#### Input data ####

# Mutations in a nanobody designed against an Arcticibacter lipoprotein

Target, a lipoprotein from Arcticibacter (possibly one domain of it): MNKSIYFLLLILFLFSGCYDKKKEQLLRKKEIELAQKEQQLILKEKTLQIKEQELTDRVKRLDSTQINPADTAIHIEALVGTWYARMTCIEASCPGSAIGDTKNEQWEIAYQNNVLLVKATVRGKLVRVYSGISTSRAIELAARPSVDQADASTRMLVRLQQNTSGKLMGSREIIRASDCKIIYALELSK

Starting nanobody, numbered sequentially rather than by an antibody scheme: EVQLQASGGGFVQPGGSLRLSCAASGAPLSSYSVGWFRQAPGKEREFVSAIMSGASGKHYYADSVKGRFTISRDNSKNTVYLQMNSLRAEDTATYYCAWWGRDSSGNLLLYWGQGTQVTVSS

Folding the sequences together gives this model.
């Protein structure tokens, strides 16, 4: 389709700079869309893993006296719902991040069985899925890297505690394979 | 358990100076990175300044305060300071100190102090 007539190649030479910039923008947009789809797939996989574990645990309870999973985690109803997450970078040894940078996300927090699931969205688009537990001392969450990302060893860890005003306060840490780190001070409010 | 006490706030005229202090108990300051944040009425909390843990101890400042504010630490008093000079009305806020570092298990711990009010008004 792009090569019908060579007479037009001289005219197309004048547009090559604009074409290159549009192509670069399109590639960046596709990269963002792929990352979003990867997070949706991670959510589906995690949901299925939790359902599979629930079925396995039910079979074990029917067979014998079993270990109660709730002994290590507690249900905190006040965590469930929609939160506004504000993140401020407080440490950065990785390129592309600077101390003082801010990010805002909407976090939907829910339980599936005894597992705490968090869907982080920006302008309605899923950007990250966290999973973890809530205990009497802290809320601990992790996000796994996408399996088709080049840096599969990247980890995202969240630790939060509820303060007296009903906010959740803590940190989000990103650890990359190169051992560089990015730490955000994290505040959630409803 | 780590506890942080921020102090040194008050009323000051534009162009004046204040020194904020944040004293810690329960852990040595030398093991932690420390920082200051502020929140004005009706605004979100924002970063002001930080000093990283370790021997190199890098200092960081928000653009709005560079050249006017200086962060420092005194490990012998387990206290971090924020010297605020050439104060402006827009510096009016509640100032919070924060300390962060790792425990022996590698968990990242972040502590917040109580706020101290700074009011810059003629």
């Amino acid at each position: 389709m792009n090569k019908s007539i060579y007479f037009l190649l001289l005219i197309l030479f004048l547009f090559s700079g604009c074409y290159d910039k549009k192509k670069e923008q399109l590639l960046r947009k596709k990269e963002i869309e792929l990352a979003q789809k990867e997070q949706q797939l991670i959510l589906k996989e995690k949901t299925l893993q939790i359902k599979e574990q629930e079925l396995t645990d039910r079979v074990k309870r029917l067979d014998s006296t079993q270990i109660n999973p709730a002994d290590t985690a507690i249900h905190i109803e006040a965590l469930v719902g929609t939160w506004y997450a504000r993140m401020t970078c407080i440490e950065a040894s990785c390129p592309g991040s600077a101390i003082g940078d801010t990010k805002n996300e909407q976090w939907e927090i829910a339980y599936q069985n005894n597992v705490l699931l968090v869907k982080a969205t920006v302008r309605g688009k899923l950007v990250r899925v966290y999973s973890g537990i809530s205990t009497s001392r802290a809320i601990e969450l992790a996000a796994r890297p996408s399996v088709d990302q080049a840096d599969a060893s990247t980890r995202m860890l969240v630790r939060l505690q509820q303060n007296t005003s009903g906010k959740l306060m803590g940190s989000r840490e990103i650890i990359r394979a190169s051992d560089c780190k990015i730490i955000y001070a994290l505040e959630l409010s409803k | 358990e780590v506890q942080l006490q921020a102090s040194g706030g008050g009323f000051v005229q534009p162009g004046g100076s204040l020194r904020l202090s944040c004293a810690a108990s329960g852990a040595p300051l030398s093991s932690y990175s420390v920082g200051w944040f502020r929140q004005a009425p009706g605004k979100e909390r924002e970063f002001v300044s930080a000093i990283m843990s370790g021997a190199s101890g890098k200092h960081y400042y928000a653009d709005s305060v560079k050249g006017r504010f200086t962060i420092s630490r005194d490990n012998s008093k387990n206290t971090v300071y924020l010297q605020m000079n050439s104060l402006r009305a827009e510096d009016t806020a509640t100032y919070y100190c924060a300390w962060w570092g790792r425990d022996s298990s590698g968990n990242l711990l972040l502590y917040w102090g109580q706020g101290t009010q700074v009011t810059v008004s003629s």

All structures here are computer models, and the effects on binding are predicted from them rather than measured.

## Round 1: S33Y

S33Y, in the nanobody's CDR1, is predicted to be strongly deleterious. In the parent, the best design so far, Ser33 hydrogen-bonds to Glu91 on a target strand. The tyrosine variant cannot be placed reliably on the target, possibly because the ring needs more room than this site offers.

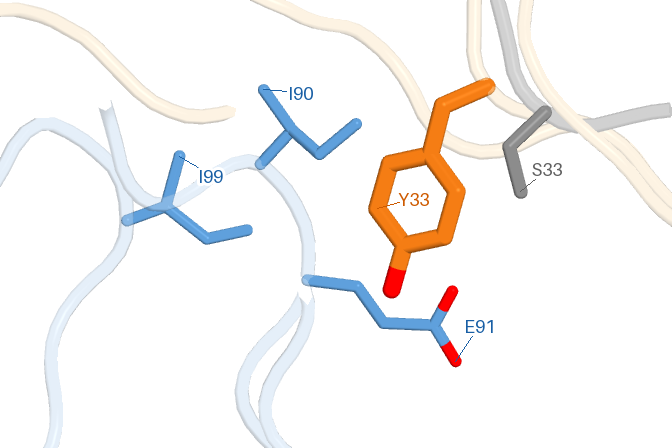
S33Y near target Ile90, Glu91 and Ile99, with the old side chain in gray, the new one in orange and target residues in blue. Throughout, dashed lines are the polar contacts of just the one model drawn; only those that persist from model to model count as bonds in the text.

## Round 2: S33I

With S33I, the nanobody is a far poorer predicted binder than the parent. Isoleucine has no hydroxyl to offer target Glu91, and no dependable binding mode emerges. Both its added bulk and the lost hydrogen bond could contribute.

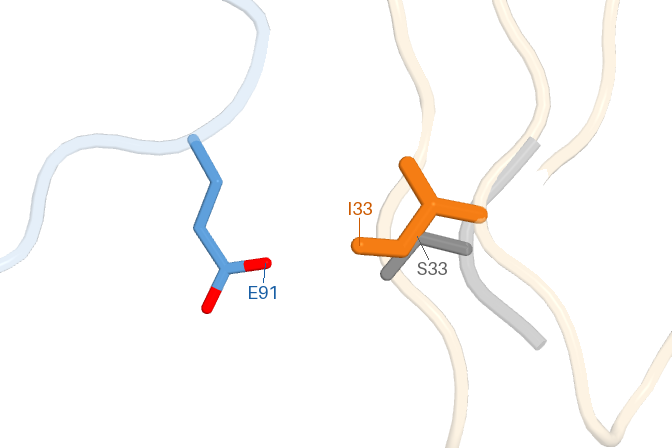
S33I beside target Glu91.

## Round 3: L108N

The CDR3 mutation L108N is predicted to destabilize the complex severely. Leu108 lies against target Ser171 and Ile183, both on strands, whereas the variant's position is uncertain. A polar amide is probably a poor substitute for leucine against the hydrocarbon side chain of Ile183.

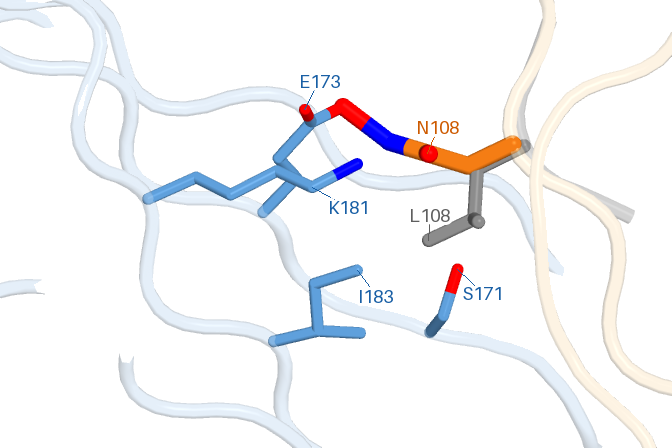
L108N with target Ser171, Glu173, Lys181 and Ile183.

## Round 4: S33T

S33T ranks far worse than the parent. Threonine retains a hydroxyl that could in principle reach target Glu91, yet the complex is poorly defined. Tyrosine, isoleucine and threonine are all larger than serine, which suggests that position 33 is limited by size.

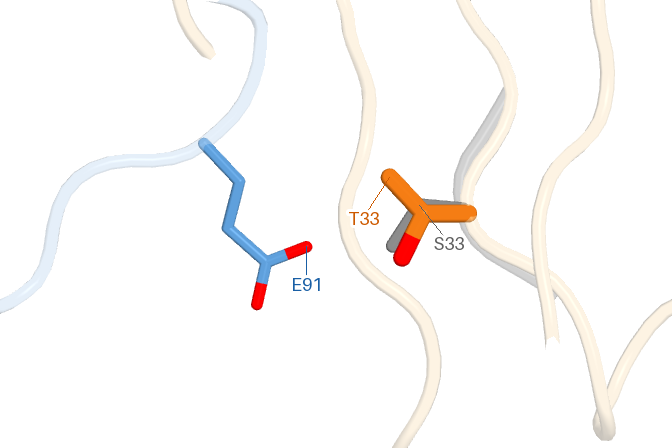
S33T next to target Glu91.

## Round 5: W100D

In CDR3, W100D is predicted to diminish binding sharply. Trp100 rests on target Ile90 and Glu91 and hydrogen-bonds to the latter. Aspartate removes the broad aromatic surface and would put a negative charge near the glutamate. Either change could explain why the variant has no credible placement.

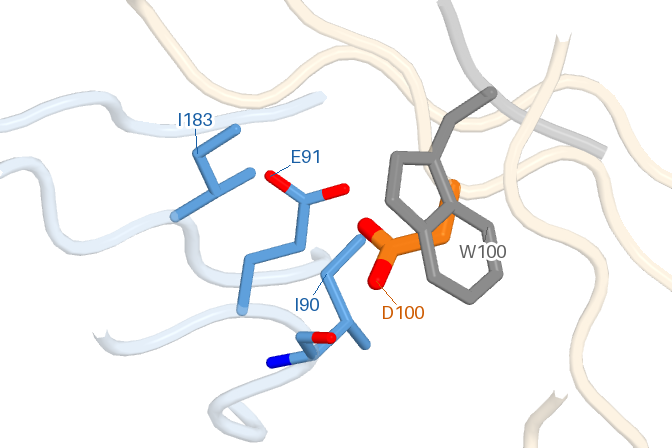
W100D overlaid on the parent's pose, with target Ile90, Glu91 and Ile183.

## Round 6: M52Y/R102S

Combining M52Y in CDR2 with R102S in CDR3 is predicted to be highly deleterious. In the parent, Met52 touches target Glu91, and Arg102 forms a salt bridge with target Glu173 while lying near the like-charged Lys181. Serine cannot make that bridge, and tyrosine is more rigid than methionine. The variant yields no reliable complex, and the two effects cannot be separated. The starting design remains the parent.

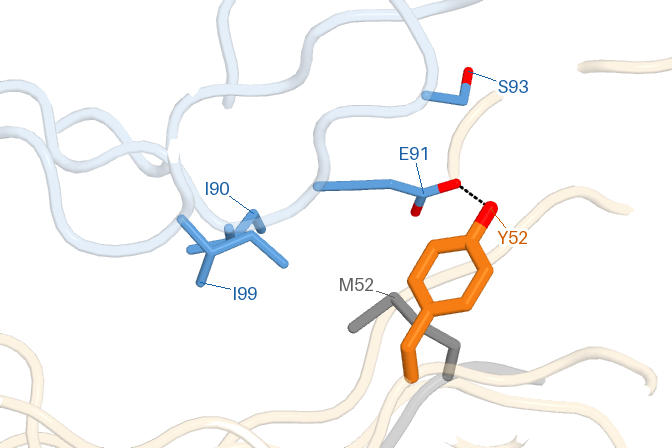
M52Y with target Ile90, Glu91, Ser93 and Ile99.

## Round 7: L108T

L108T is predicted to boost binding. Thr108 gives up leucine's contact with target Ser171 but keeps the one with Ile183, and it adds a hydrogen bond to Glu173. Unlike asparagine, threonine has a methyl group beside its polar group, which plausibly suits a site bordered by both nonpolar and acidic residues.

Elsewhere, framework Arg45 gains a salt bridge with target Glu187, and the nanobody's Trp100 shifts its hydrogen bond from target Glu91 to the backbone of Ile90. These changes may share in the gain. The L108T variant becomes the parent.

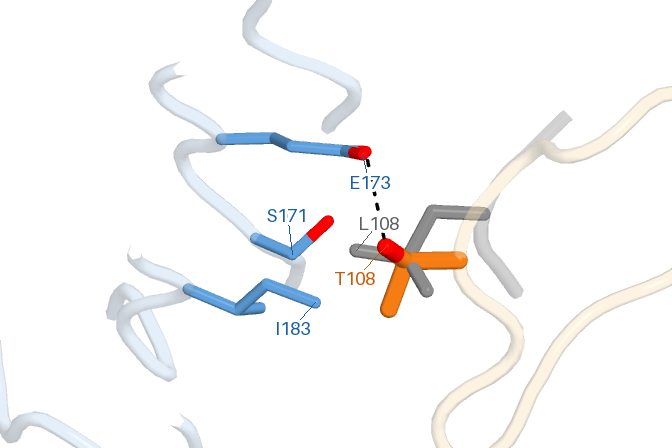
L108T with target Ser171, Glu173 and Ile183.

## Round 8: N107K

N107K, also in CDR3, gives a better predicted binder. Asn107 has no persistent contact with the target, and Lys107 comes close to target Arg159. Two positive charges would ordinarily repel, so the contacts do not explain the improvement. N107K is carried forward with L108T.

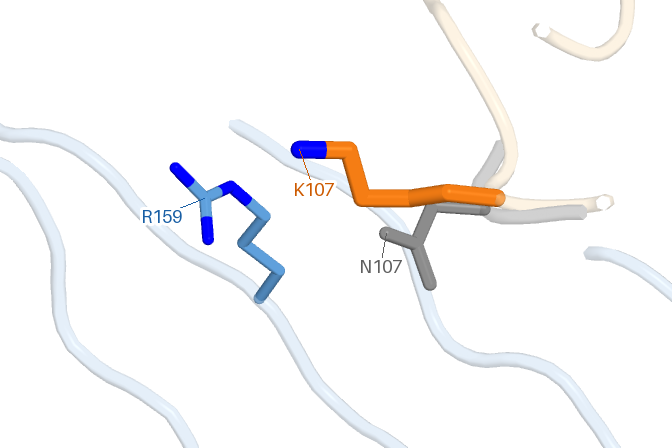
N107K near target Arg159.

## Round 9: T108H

####

Exercise aim
Pictures do not belong in the answer. Return the lines above starting at the one with "## Round 6: M52Y/R102S" and ending at the one with "## Round 7: L108T", both kept, exactly.

Exercise answer
## Round 6: M52Y/R102S

Combining M52Y in CDR2 with R102S in CDR3 is predicted to be highly deleterious. In the parent, Met52 touches target Glu91, and Arg102 forms a salt bridge with target Glu173 while lying near the like-charged Lys181. Serine cannot make that bridge, and tyrosine is more rigid than methionine. The variant yields no reliable complex, and the two effects cannot be separated. The starting design remains the parent.

M52Y with target Ile90, Glu91, Ser93 and Ile99.

## Round 7: L108T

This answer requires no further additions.